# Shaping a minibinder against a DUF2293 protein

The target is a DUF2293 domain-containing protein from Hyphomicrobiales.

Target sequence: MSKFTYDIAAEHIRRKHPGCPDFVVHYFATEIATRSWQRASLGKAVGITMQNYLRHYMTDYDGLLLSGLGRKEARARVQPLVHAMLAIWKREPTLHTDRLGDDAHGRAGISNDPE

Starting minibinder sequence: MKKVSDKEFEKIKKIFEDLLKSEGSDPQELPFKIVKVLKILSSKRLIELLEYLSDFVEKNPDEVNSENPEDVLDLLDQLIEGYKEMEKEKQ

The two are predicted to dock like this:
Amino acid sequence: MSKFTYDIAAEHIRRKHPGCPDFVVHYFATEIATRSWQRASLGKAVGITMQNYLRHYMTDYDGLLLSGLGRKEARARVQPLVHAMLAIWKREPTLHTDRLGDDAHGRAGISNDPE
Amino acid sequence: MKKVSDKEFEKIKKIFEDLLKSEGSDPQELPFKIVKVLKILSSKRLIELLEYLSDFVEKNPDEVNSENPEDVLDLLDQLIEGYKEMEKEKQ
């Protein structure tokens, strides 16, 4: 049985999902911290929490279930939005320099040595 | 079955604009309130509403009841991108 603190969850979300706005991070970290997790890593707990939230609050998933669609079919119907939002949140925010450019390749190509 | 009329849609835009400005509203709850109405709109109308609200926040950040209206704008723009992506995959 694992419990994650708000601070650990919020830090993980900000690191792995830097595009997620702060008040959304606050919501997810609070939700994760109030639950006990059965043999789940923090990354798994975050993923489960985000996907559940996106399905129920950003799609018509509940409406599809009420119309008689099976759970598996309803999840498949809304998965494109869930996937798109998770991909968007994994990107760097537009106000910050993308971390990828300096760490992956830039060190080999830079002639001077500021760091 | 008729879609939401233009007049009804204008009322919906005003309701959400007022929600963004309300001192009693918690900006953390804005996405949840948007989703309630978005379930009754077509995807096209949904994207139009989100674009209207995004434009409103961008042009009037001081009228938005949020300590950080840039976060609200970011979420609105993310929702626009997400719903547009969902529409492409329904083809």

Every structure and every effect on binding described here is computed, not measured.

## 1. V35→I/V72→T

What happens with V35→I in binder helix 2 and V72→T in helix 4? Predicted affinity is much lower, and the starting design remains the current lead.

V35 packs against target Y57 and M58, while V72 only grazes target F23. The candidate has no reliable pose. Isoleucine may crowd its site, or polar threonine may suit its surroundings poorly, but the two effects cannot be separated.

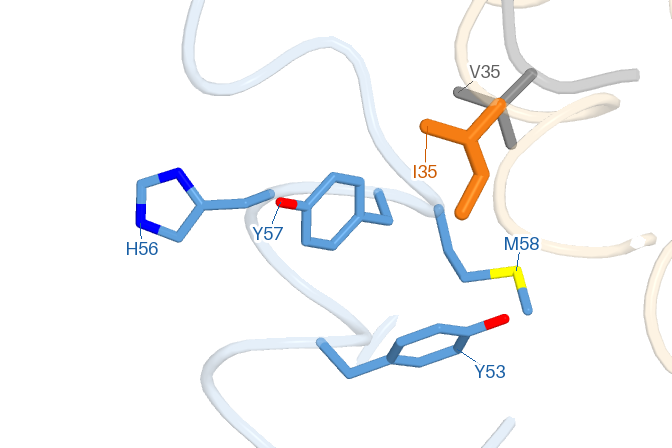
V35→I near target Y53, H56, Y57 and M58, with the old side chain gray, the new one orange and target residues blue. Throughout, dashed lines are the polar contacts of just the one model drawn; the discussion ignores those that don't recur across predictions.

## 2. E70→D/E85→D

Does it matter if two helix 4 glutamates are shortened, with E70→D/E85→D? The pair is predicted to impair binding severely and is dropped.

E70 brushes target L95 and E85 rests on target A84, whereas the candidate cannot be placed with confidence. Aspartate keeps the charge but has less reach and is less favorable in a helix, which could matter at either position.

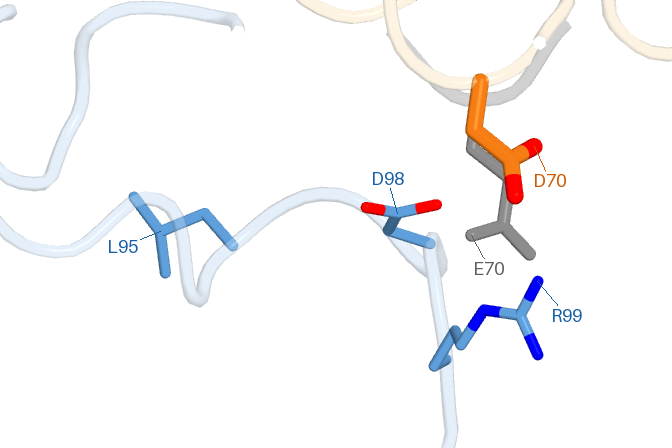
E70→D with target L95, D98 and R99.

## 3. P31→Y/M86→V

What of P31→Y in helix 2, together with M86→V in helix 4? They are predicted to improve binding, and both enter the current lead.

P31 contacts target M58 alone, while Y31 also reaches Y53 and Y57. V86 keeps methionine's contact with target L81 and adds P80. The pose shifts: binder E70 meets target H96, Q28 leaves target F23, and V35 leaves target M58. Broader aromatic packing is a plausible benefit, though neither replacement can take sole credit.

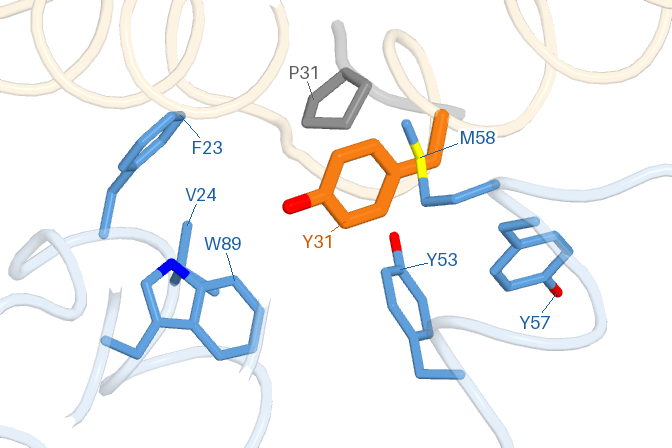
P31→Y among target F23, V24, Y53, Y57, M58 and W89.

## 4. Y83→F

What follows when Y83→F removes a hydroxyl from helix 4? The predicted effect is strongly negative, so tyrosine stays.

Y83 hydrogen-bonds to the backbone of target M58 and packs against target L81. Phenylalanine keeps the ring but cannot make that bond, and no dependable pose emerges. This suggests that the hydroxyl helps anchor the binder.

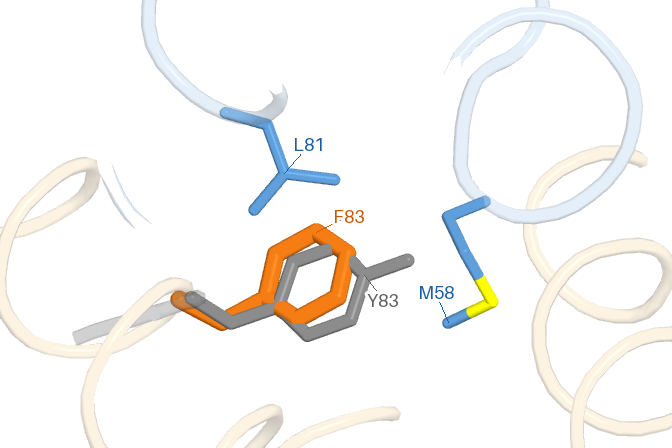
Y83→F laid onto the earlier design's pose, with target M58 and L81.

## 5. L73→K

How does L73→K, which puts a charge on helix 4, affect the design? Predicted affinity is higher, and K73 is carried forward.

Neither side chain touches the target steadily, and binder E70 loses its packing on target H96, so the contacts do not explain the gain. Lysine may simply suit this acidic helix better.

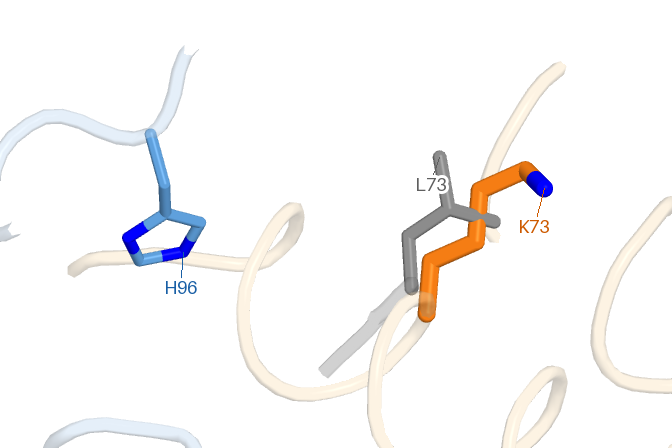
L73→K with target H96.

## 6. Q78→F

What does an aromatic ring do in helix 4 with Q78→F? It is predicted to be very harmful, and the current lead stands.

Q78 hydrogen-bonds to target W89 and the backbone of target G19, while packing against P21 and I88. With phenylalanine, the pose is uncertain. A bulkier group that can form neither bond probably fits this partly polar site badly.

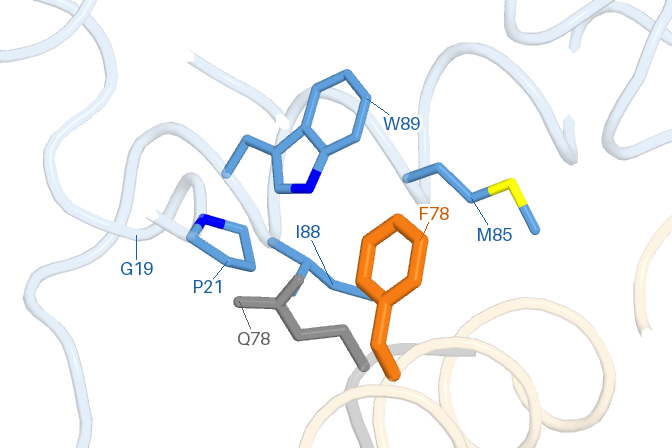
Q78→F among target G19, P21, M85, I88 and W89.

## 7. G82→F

◇ ◇ ◇ ◇ ◇

_Brief:_ Take only the line containing "## 5. L73→K" and every line after it to the end of the entries, and copy them exactly, pictures excluded.

_Reply to the exercise:_
## 5. L73→K

How does L73→K, which puts a charge on helix 4, affect the design? Predicted affinity is higher, and K73 is carried forward.

Neither side chain touches the target steadily, and binder E70 loses its packing on target H96, so the contacts do not explain the gain. Lysine may simply suit this acidic helix better.

L73→K with target H96.

## 6. Q78→F

What does an aromatic ring do in helix 4 with Q78→F? It is predicted to be very harmful, and the current lead stands.

Q78 hydrogen-bonds to target W89 and the backbone of target G19, while packing against P21 and I88. With phenylalanine, the pose is uncertain. A bulkier group that can form neither bond probably fits this partly polar site badly.

Q78→F among target G19, P21, M85, I88 and W89.

## 7. G82→F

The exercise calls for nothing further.